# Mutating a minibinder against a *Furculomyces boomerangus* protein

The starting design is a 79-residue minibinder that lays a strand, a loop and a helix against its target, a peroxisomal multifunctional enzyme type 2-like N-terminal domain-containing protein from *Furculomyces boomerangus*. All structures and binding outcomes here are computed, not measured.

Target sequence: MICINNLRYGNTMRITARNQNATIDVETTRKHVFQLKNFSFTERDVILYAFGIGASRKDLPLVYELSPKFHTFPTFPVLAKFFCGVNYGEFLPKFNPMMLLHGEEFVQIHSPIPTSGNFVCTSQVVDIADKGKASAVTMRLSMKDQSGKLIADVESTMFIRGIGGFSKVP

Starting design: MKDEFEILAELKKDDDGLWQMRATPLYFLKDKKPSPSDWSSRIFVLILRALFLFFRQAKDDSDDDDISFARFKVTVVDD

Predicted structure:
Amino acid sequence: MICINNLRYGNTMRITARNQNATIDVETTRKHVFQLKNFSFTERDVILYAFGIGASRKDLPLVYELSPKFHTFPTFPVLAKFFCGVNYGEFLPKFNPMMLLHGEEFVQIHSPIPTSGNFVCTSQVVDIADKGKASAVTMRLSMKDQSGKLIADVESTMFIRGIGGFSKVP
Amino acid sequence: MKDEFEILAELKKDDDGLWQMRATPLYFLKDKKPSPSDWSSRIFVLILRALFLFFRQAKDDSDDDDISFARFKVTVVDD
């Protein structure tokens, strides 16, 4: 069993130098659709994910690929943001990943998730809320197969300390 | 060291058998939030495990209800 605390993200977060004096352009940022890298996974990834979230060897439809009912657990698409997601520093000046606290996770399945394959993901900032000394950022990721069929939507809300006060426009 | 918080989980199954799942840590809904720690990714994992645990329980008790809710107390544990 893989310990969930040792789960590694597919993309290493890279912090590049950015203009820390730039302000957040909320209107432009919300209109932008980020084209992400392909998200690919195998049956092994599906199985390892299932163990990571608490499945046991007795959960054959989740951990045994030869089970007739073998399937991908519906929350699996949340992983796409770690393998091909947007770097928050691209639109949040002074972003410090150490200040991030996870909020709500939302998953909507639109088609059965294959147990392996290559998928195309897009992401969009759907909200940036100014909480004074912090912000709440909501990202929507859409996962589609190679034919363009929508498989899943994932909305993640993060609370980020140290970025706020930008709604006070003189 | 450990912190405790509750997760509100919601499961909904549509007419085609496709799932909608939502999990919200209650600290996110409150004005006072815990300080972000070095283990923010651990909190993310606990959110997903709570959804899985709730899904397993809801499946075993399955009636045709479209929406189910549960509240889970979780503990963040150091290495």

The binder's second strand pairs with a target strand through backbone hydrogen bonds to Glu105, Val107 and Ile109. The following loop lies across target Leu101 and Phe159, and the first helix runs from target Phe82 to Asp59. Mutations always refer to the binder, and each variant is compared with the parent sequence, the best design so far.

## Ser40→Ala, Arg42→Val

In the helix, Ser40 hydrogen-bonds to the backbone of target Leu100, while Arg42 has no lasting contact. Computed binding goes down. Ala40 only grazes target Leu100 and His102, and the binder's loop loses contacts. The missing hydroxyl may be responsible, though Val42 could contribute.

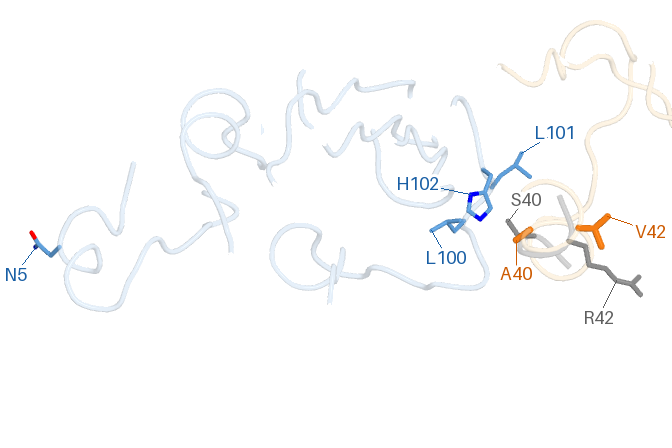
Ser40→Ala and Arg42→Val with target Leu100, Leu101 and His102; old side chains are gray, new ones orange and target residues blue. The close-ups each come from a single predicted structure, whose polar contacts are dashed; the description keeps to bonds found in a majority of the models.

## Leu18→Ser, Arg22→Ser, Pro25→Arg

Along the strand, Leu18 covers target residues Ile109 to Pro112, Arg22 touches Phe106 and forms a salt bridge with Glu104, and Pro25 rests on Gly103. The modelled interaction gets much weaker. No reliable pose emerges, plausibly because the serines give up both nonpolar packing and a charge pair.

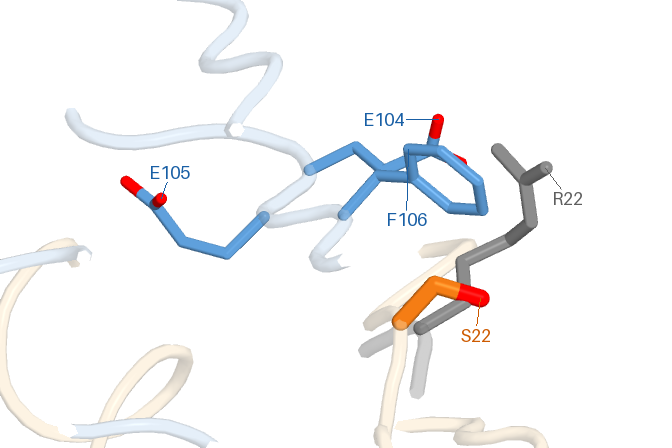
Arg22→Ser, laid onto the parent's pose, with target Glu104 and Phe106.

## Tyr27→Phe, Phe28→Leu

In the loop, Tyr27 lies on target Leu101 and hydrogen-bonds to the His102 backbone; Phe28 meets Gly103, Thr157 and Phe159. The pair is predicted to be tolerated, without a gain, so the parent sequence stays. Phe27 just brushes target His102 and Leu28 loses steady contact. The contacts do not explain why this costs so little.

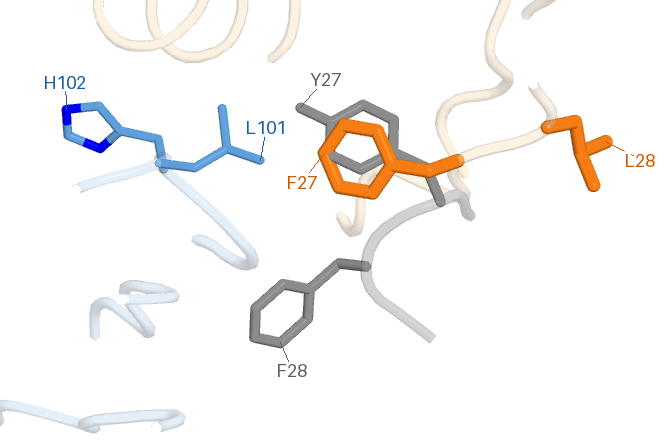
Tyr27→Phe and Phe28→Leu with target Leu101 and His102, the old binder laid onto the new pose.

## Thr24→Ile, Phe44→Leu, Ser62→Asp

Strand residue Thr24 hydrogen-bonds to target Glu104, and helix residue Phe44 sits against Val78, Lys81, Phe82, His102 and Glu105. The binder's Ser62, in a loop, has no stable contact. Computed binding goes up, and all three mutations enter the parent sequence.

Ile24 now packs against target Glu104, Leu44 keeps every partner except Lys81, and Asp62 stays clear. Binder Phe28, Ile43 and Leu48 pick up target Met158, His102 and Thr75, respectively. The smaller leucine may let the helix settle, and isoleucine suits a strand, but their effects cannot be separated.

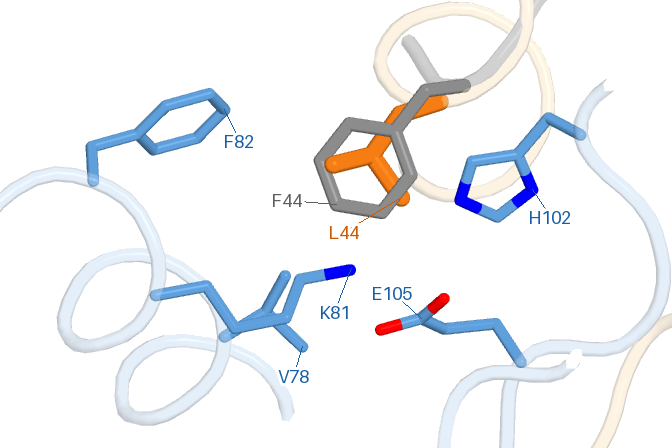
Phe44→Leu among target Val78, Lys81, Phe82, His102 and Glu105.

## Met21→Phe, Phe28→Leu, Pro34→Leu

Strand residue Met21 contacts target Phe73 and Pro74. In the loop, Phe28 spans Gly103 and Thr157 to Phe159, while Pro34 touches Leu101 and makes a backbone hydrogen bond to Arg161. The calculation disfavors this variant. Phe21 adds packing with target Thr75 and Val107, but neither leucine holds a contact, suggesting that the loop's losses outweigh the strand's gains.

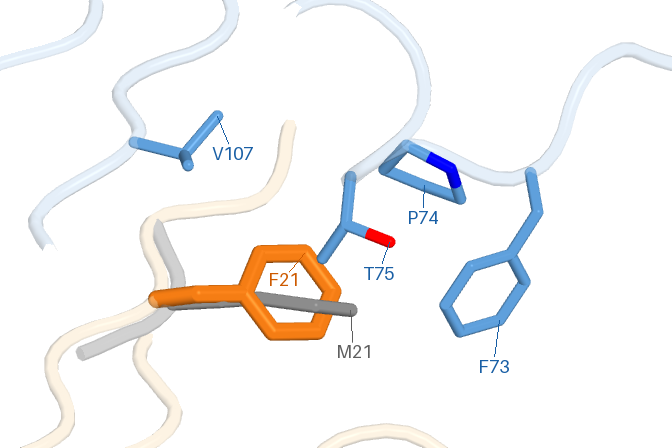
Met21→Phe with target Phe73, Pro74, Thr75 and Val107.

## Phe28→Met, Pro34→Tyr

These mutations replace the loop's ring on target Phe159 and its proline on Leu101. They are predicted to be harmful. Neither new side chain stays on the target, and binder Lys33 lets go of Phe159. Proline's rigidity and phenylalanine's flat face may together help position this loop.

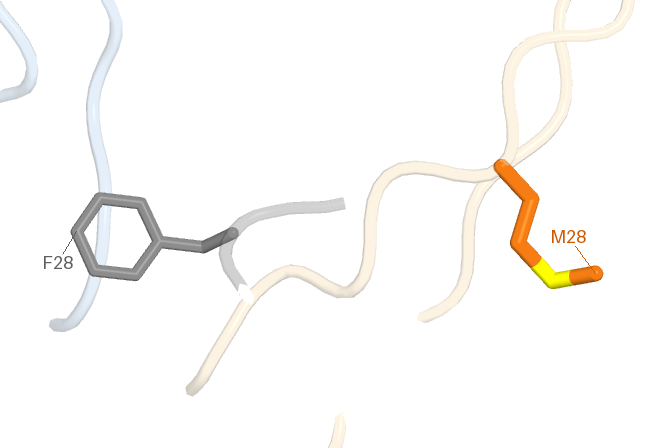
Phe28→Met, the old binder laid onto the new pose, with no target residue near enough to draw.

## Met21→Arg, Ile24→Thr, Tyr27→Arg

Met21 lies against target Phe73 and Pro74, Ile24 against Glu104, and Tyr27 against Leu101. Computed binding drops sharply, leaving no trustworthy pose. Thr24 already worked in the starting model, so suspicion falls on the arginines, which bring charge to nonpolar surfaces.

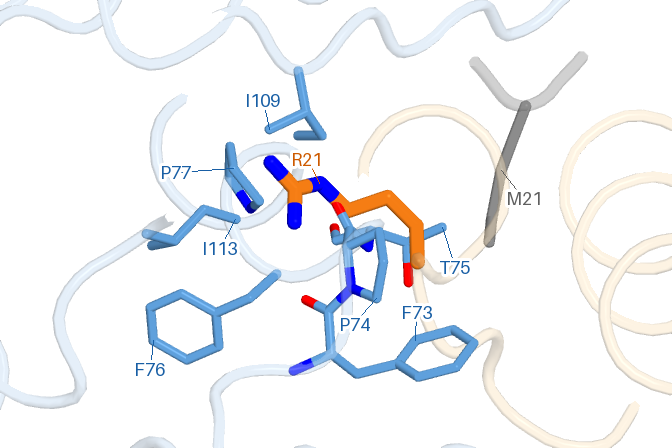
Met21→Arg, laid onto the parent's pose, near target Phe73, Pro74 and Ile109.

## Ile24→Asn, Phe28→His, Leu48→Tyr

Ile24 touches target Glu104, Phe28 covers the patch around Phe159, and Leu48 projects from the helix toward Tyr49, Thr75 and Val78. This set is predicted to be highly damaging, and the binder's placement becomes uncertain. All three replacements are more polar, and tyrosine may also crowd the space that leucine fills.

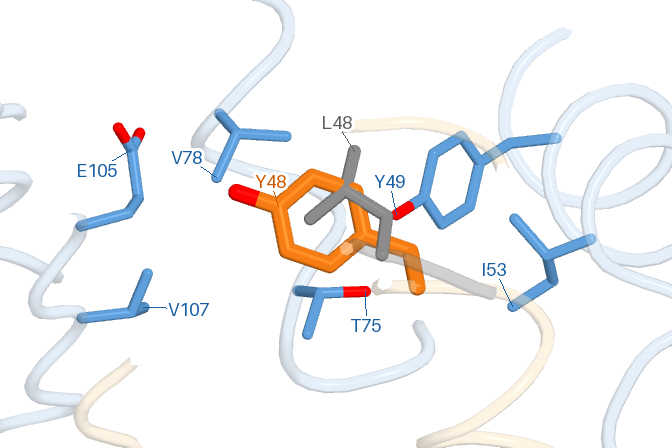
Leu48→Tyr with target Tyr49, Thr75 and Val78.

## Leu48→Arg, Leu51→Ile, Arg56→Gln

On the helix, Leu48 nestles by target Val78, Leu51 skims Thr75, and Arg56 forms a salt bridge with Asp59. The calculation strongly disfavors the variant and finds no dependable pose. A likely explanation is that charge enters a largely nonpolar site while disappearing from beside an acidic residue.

Problem requirements: The expected result is a copy of each line in the records where "touches" appears.

Written response:
Along the strand, Leu18 covers target residues Ile109 to Pro112, Arg22 touches Phe106 and forms a salt bridge with Glu104, and Pro25 rests on Gly103. The modelled interaction gets much weaker. No reliable pose emerges, plausibly because the serines give up both nonpolar packing and a charge pair.
Strand residue Met21 contacts target Phe73 and Pro74. In the loop, Phe28 spans Gly103 and Thr157 to Phe159, while Pro34 touches Leu101 and makes a backbone hydrogen bond to Arg161. The calculation disfavors this variant. Phe21 adds packing with target Thr75 and Val107, but neither leucine holds a contact, suggesting that the loop's losses outweigh the strand's gains.
Ile24 touches target Glu104, Phe28 covers the patch around Phe159, and Leu48 projects from the helix toward Tyr49, Thr75 and Val78. This set is predicted to be highly damaging, and the binder's placement becomes uncertain. All three replacements are more polar, and tyrosine may also crowd the space that leucine fills.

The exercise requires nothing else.